Sünder und Samariter
Zu den Pflichten eines Papstes gehört es, sich als guter Hirte auch um das Seelenheil der aufsässigsten und sündigsten Schäfchen zu bemühen. So gehörte US-Vizepräsident J. D. Vance zu den Letzten, denen eine Audienz bei Papst Franziskus gewährt wurde.
2019 zum Katholizismus übergetreten, tat sich Vance umgehend mit eigenwilligen theologischen Interpretationen hervor, ignorierte die Mahnungen des Papstes und machte sich damit der Todsünde des Hochmuts schuldig. Da auch die Todsünden Zorn, Trägheit des Herzens und Habgier Vance nicht fremd sind, könnte es dereinst schwierig werden, ihm den passenden Höllenkreis zuzuweisen.
Hierarchisierung der Nächstenliebe
In der katholische Kirche besteht eine überwiegend von Geistlichen gebildete rechtskonservative bis rechtsextreme Strömung, Verstärkung erhält sie seit einiger Zeit durch Konvertiten wie Vance. Sie schätzen den Traditionalismus und die Dogmentreue, weniger Sinn haben sie für die Tugend der Barmherzigkeit – die Franziskus hervorhob.
Vance propagierte unter Berufung auf den spätantiken Theologen Augustinus die ordo amoris, eine Hierarchisierung der Nächstenliebe, bei der entsprechend der Doktrin der neuen US-Regierung für Menschen aus sogenannten shithole countries wenig übrig bleibt; Franziskus verwies auf das Gleichnis vom barmherzigen Samariter, der einem andersgläubigem Fremden half.
Dogma und Hierarchie der Kirche hat Franziskus nicht angetastet. »Wenn Menschen um einen Segen bitten, sollte eine umfassende moralische Analyse nicht zur Voraussetzung für die Erteilung des Segens gemacht werden«, verkündete er jedoch 2023 und gestattete die Segnung gleichgeschlechtlicher Paare.
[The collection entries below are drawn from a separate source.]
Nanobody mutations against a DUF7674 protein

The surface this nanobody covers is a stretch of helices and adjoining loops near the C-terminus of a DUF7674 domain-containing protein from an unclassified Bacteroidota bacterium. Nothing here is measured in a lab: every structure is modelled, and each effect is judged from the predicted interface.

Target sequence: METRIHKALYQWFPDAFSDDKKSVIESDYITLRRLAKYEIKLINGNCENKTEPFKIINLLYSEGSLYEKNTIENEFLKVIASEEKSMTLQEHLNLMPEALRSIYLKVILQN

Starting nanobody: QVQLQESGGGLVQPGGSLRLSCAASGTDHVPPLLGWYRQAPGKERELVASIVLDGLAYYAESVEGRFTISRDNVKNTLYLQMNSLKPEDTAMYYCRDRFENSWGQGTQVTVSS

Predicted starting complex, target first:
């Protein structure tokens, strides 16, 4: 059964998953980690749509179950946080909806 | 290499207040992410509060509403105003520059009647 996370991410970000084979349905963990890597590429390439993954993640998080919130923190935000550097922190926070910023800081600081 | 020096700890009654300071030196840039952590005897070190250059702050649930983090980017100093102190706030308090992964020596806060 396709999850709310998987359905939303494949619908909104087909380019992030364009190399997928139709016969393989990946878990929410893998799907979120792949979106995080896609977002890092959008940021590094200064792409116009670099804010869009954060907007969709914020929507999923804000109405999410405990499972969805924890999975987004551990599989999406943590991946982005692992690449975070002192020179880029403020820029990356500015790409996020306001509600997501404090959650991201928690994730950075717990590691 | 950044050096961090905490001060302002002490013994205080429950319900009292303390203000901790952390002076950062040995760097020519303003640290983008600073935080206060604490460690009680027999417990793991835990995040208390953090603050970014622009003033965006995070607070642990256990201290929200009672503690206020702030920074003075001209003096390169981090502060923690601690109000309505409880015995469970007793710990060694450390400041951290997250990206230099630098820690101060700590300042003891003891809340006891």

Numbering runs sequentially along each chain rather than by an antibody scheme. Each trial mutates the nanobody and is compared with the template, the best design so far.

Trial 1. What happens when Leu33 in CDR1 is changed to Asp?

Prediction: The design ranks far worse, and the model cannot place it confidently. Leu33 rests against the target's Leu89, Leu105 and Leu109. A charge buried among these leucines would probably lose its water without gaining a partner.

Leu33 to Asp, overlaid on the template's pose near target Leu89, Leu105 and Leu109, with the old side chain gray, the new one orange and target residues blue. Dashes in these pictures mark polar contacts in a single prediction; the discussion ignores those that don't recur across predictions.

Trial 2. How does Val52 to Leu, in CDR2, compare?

Er predigte auch mal gegen die Habgier und mahnte den Schutz von Flüchtlingen an. Wegen dieser Haltung galt er katholischen Rechten und Rechtsextremen als Linksabweichler.
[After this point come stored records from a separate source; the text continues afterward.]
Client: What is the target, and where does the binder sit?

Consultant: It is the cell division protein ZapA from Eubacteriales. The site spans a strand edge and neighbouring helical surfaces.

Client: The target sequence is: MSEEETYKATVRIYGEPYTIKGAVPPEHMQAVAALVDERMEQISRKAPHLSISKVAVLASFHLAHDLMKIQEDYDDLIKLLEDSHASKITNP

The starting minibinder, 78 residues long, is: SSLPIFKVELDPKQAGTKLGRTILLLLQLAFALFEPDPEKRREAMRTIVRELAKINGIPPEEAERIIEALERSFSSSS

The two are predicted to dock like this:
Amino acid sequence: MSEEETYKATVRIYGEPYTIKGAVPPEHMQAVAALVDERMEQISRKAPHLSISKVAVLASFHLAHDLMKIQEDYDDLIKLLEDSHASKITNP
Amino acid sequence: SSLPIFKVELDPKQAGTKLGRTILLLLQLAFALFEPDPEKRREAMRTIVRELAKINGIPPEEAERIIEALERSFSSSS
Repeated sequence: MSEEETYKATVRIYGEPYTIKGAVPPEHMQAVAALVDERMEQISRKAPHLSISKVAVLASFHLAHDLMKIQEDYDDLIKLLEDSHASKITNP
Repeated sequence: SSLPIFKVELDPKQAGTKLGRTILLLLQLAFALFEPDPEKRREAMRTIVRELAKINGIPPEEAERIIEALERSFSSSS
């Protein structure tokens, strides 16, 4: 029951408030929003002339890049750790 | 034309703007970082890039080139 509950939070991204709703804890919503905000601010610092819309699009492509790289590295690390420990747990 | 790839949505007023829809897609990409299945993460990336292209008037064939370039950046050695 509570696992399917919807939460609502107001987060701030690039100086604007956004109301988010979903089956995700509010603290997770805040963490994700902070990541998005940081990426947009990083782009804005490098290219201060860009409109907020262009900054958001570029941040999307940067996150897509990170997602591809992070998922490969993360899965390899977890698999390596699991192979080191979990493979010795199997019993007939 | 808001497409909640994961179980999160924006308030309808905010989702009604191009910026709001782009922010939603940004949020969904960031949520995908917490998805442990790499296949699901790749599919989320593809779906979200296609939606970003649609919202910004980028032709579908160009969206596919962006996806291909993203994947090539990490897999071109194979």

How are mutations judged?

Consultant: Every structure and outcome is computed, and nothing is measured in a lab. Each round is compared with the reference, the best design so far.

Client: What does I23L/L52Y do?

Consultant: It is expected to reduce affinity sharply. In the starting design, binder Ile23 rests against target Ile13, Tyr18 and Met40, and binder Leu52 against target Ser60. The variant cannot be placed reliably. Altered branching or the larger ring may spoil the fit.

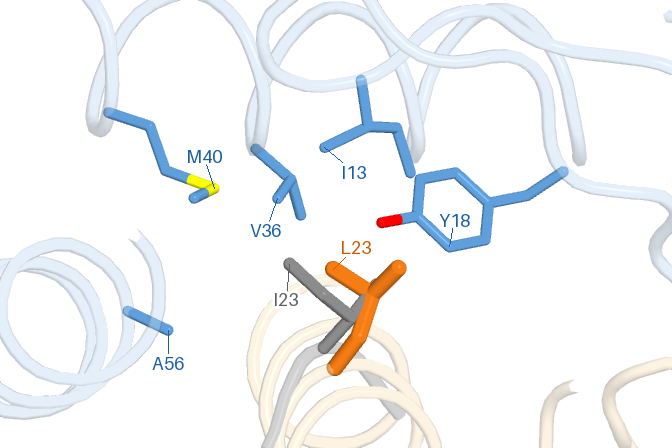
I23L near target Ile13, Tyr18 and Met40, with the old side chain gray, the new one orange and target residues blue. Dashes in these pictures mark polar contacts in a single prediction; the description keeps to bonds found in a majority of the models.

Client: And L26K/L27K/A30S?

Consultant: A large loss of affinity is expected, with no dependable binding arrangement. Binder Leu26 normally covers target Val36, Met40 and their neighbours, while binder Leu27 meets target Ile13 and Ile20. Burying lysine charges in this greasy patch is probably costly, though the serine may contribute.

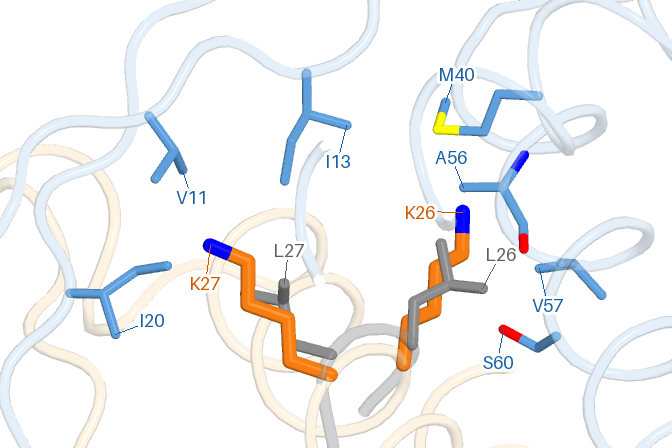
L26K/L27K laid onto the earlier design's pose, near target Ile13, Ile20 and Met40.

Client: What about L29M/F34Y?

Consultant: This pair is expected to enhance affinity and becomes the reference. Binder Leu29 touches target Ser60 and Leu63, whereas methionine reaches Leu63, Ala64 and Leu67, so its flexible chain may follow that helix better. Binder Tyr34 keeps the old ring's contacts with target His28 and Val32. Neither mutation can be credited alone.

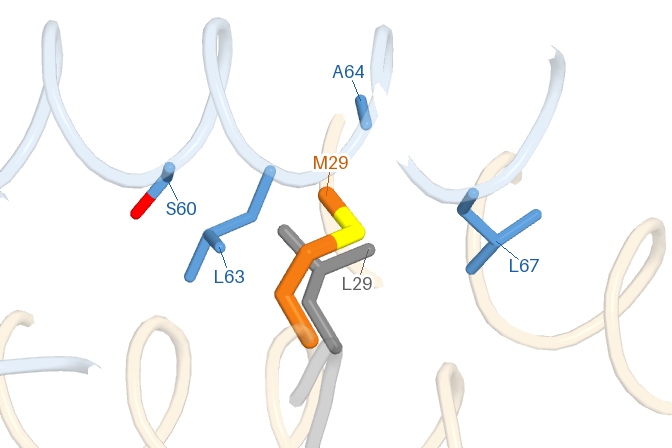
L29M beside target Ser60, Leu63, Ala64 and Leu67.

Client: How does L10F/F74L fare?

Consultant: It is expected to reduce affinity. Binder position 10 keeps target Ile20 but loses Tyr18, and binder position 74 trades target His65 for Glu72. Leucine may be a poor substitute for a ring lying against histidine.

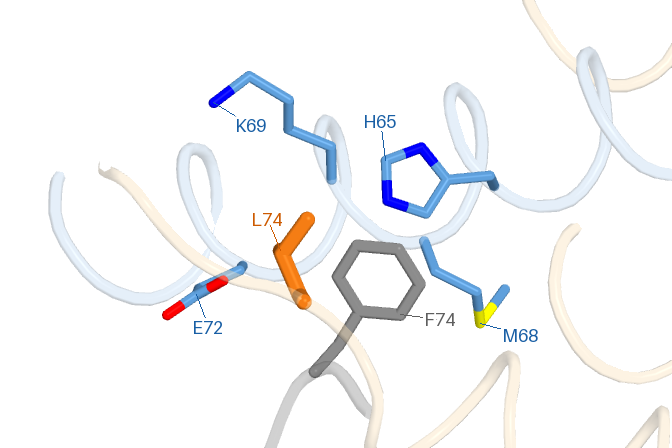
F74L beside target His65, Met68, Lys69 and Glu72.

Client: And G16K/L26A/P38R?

Sollte sich bei den kommenden Papstwahl zeigen, dass die weltweite Rechtsentwicklung ausgerechnet an der katholischen Kirche vorbeigegangen ist, könnte man das fast schon als Wunder werten.
In kirchlichen Kreisen muss nach Franziskus’ Tod am Montag eine Schamfrist eingehalten werden, bevor man über den Nachfolger diskutiert. Weniger pietätvoll sind die Wettbüros. Glaubt man deren Quoten, wird Kardinalstaatssekretär Pietro Parolin der nächste Papst – er dürfte wohl Franziskus’ Politik fortsetzen.
Doch kann man davon ausgehen, dass die katholische Rechte ihre Kandidaten in Stellung bringen wird. Da Kardinäle zu den wenigen Mächtigen gehören, die nicht ständig in sozialen Medien ihre Ansichten hinausposaunen, tun sich auch Expert:innen schwer mit Vorhersagen. Sollte sich bei den kommenden Papstwahl zeigen, dass die weltweite Rechtsentwicklung ausgerechnet an der katholischen Kirche vorbeigegangen ist, könnte man das fast schon als Wunder werten.